Considered as one of the “most talented composers in the world” by the director of the Los Angeles Philharmonic, the Venezuelan Gustavo Dudamel, Ortiz released a new composition on Saturday, “Liquid City” in Carnegie.
And within the framework of its residence for the 2024-2025 season at the New York institution, this Monday has invited new Latin American talents, including Colombian Carolina Noguera, which will premiere a work commanded by Carnegie.
For someone who does not live in the United States, who is a woman and Mexican, “this residence has meant recognition of a great effort, because it has not been easy to open doors internationally,” Ortiz tells AFP on the phone.
The “orchestras in the United States are much more inclusive” says this teacher and composer who has done her training in the best European academies at the scholarship. And he hopes that they remain in the new political context with the return of Donald Trump to the White House.

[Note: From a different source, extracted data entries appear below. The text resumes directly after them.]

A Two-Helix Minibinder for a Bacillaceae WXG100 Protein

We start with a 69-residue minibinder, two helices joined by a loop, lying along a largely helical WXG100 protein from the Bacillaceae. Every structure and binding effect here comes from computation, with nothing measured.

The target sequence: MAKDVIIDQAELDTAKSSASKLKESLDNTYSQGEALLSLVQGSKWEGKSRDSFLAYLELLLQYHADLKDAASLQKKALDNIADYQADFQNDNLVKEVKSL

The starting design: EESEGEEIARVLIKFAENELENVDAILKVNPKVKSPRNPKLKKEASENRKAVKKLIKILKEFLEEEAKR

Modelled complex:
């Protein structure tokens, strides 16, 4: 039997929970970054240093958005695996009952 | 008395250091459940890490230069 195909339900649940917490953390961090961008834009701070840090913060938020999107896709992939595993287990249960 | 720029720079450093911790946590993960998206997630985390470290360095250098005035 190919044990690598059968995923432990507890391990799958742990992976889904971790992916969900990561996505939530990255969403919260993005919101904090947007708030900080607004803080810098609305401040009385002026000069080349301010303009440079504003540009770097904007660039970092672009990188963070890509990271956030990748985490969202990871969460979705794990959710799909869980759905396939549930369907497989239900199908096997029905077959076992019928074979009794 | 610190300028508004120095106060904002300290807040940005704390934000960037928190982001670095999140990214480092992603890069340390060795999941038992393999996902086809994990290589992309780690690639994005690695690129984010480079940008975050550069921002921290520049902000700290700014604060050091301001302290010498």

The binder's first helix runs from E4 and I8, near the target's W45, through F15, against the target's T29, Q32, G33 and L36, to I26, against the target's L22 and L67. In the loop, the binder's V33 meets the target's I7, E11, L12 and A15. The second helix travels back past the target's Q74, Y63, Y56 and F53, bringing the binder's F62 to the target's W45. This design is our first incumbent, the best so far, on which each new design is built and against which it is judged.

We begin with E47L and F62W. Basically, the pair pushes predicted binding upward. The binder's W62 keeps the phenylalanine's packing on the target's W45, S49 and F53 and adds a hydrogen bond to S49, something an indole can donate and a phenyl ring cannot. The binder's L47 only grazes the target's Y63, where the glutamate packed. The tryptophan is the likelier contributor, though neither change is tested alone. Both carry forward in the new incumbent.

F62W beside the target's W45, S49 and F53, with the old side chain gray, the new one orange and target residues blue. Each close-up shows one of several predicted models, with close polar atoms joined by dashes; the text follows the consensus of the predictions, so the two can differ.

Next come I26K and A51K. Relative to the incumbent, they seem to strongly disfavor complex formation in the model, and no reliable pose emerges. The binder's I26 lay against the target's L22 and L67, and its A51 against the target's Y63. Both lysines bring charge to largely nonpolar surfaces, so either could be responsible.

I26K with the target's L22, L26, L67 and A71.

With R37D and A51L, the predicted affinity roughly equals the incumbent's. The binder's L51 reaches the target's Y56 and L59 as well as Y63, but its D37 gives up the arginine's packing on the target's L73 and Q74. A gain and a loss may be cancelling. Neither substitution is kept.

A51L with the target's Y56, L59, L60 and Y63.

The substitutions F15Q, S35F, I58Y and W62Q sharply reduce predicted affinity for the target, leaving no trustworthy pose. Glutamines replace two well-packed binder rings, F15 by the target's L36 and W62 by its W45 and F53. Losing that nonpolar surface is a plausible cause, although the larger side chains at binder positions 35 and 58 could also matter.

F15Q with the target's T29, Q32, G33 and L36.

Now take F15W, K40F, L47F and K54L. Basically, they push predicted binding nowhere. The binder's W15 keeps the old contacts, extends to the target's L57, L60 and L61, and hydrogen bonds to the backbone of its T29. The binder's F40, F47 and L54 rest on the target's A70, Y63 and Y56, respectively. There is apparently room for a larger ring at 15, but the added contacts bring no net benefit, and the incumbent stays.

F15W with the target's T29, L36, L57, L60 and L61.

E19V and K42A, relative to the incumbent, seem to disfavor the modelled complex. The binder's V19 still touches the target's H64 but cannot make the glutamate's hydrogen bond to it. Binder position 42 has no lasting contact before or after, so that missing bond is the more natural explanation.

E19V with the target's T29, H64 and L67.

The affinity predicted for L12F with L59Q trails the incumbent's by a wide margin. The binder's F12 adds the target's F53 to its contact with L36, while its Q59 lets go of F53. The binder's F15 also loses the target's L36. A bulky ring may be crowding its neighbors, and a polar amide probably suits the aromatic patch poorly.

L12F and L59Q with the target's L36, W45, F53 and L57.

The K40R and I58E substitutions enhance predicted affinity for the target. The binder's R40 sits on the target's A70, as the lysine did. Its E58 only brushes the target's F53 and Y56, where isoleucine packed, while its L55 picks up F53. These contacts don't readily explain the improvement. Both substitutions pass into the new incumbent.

“Music goes much further (of politics). It is a universal language that has a cultural context that makes it diverse,” he says. “Beethoven belongs to me and a German,” he illustrates.
Talking “of a single school today is impossible. The 21st century is defined by a diversity of languages,” he rivets.
Political load
And for the diversity of messages. “My music has a very strong political burden and I am interested in talking about climate change, feminism, migration, racism, globalization and what happens in the world.”

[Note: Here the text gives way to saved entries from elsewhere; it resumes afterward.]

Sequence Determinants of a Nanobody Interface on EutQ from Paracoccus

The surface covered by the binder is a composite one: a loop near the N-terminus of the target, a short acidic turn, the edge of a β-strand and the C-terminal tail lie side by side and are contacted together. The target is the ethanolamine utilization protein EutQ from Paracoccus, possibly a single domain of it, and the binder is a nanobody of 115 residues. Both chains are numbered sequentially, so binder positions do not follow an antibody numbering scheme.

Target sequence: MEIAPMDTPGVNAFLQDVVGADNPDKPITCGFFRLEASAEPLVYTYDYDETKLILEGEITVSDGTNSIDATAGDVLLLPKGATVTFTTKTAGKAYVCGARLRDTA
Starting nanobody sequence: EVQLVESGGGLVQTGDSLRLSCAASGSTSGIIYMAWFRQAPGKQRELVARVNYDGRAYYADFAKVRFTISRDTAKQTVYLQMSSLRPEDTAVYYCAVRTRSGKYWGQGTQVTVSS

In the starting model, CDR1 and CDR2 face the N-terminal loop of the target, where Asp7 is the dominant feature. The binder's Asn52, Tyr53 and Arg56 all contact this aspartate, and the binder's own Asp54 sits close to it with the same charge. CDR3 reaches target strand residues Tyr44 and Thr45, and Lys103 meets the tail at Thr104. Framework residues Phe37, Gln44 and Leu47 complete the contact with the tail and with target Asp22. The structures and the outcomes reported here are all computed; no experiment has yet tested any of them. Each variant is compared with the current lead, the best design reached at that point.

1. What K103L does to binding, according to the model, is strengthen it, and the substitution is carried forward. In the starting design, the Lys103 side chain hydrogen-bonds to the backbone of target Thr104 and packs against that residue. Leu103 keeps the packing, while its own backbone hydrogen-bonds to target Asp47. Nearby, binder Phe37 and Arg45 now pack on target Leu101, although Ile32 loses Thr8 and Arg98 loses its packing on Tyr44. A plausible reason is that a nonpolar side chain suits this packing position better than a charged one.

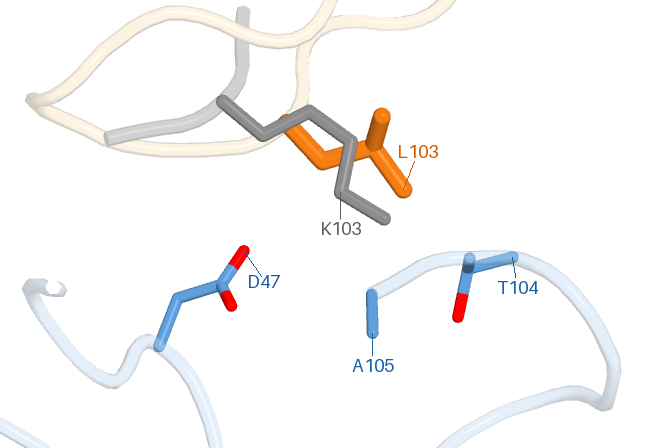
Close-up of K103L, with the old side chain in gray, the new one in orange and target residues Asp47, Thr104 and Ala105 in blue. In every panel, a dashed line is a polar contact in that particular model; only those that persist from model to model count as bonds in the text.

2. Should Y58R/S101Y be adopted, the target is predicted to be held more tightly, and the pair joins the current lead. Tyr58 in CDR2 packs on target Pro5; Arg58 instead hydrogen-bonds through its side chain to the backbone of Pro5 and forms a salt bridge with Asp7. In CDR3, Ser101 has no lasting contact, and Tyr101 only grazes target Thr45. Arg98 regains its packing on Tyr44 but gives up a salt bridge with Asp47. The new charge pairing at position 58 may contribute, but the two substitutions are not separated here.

The 60 -year -old Mexican has even composed a ballet about violence against women in Mexico or a piece inspired by an African revolutionary leader.
Ortiz inaugurated his collaboration with Carnegie in October with three pieces, a rope concert with the violinist Alisa Weilerstein, who inaugurated the Celebrating Latin Culture in the US program, and another with the also violinist María Dueñas, the young Spanish prodigy, with the that has collaborated several times.

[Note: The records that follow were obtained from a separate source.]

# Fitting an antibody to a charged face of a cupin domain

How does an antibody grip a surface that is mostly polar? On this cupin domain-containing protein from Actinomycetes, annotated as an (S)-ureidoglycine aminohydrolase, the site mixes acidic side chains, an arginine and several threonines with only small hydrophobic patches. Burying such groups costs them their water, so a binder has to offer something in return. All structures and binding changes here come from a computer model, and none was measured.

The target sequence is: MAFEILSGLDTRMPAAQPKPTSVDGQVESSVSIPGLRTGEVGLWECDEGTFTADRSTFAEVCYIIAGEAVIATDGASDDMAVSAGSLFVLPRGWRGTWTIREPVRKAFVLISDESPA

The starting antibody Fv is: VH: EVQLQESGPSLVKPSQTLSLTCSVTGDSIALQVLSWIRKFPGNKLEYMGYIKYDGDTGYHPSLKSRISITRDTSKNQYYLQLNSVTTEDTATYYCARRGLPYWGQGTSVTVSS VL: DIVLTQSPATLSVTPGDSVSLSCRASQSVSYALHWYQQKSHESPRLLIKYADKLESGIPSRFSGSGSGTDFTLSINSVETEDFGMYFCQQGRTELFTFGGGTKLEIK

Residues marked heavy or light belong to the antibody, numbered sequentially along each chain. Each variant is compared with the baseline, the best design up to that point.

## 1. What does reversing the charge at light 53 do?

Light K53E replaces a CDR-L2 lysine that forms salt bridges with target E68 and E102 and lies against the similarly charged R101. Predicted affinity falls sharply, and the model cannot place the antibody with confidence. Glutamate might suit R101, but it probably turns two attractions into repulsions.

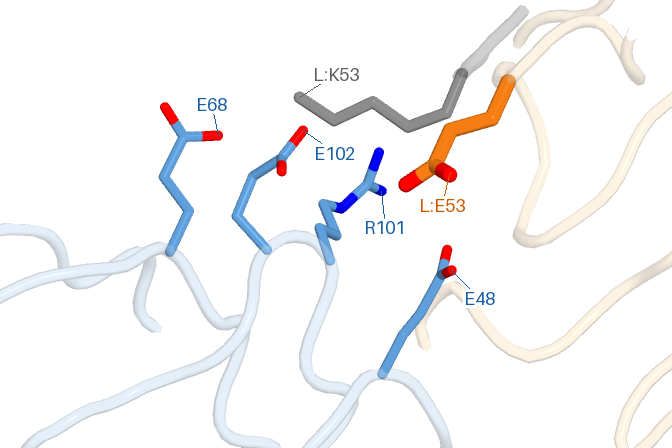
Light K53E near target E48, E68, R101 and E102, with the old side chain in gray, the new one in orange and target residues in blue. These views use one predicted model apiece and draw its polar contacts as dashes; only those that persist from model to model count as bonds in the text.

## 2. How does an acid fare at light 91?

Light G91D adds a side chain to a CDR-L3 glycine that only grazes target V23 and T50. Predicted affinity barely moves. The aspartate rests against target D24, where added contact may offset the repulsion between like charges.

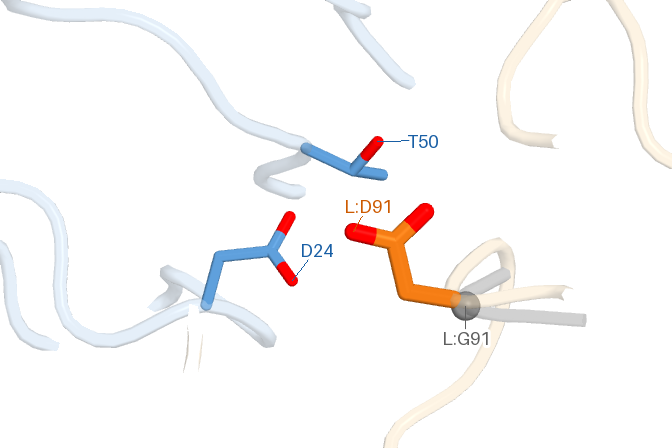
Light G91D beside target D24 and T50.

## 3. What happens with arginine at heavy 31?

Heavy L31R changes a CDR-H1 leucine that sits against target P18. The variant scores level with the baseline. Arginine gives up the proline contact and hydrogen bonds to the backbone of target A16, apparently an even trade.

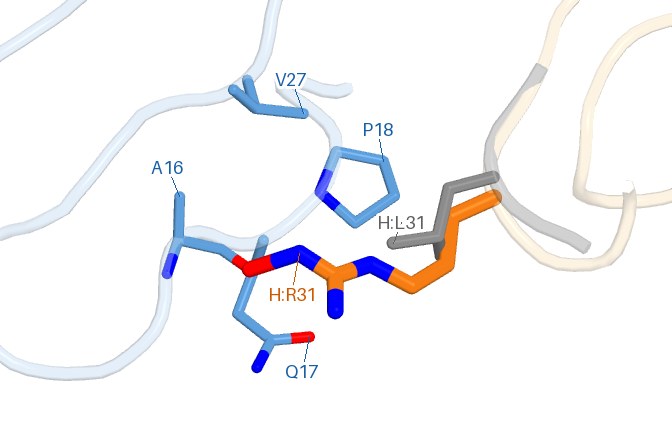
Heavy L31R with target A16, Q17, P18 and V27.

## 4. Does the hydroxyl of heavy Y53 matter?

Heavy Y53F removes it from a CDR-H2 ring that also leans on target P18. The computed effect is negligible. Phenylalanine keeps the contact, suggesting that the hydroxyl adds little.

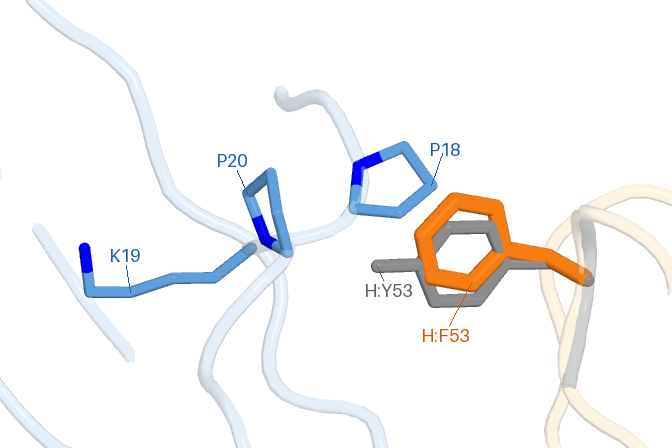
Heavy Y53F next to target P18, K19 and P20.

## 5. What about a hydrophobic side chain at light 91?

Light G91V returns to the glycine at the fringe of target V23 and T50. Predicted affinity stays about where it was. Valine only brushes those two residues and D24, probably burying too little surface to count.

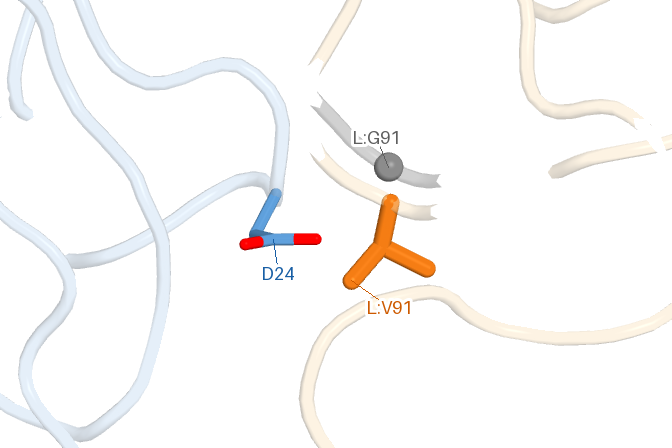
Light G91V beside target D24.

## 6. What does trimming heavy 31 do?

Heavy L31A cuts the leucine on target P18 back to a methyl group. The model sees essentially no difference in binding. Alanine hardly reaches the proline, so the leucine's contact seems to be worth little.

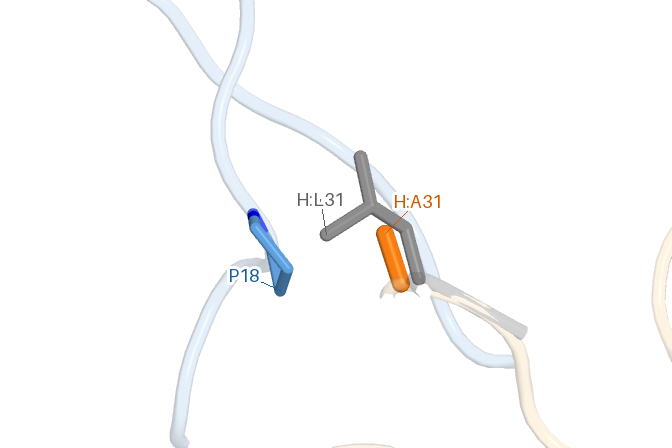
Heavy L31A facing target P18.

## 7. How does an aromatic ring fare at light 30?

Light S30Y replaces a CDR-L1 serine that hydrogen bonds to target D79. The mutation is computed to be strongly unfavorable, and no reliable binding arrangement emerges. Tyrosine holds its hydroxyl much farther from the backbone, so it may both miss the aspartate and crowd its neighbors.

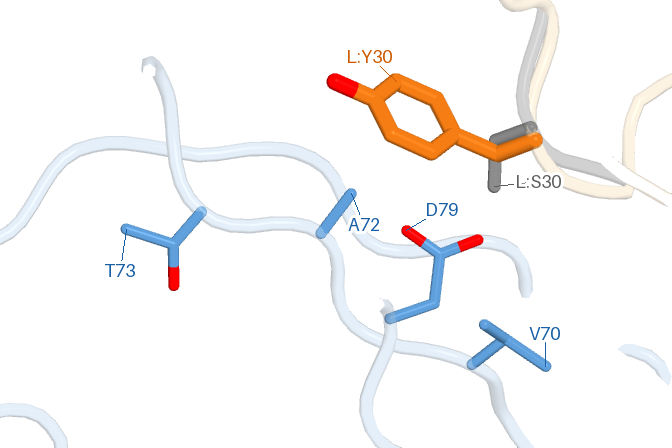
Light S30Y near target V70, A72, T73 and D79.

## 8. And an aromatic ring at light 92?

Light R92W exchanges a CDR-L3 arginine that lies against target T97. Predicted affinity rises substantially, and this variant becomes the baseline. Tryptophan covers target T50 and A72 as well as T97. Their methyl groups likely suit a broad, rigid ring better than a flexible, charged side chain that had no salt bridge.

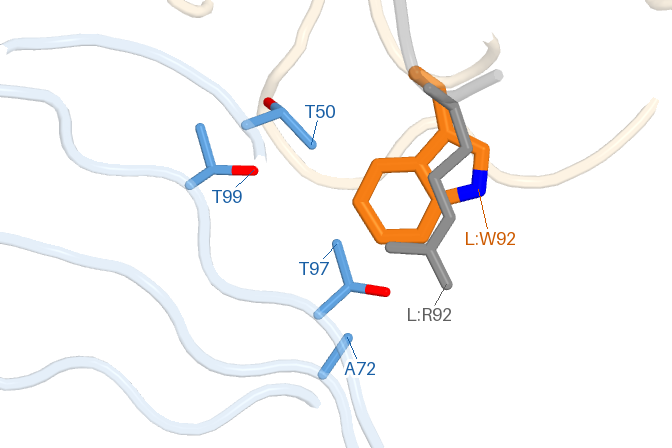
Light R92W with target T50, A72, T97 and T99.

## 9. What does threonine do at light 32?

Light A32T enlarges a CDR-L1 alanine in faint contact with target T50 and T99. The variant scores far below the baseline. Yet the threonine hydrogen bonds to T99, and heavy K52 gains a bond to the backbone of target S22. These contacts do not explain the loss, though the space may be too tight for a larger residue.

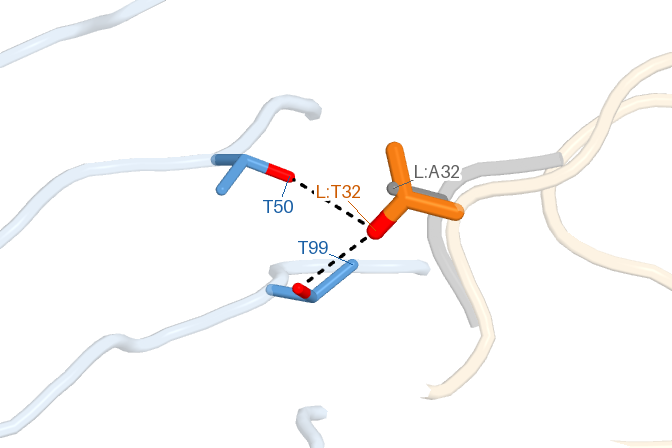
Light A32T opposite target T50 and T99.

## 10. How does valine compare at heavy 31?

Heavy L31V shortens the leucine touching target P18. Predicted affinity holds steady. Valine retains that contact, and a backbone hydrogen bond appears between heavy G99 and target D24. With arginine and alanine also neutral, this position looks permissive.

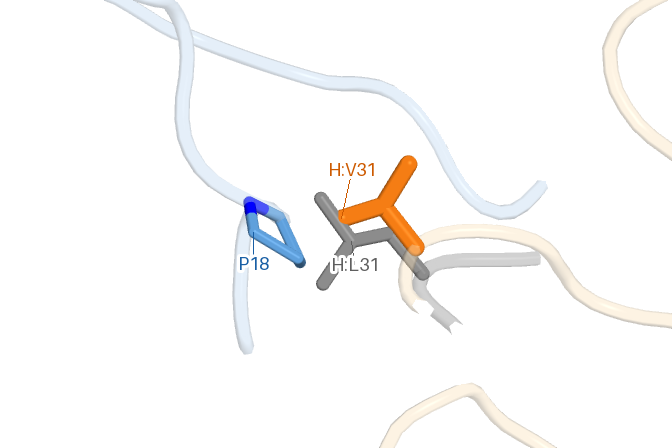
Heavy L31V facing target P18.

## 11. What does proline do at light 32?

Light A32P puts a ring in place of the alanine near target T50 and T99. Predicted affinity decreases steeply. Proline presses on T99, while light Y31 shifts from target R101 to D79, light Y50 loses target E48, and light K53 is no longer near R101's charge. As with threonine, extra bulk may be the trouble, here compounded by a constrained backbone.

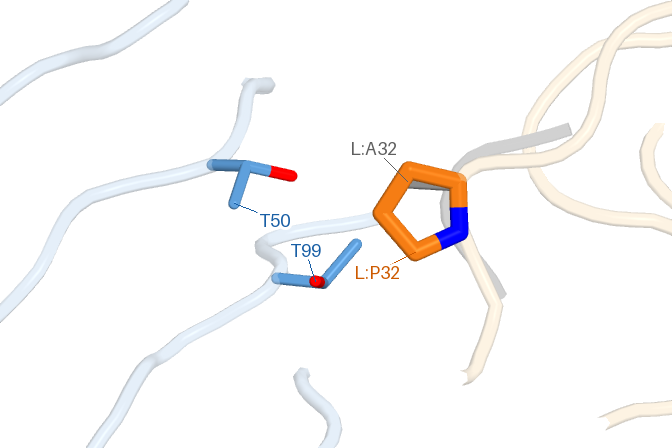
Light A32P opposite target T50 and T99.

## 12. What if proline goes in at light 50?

Gustavo Dudamel has been his great promoter. He has made eight orders to Ortiz and has taken his music for Los Angeles, New York, London, Paris or Berlin, where the Berlin Philharmonic played music from a Latin American for the first time in 141 years of history.
“A composer learns when he listens to his well -touched music. For me it has been something essential to learn from the Los Angeles Philharmonic,” he says.
With Dudamel he has also recorded an album that has four Grammy nominations, he recalls.
On the next June, another of the greats, the director of the New York Opera Orchestra, Yannick Nézet-Séguin, will direct another work of this daughter of Mexican folklore musicians in Carnegie.
Voice of change
“The first time we heard a piece for violin and orchestra that (Ortiz) composed for the philharmonic of Los Angeles and María Dueñas (…) the original struck their music and how it creates this unique world,” he tells The AFP Liz Mahler, of the Carnegie artistic team.
“It was like discovering a new planet (…) and that we were all discovering this together,” he tells AFP. Mahler refers to rope altar, a commission of the Angelina Philharmonic.
“I would say that the challenge of contemporary music for the most familiar public with traditional classical music that responds to a predictable structure is that (…) it has to absorb the piece that listens for the first time, without that structure or without knowing What will be the musical language, “he adds.
Ortiz has emerged as a prominent voice of change in classical music, “a field centered for too long on European teachers,” the New York Times wrote last year.
A need made virtue because, given the aging of the audiences, many concert halls and especially directors such as Dudamel, who will direct the New York Philharmonic from the 2026-2027 season, bet on democratizing music as a transforming tool for young people and society.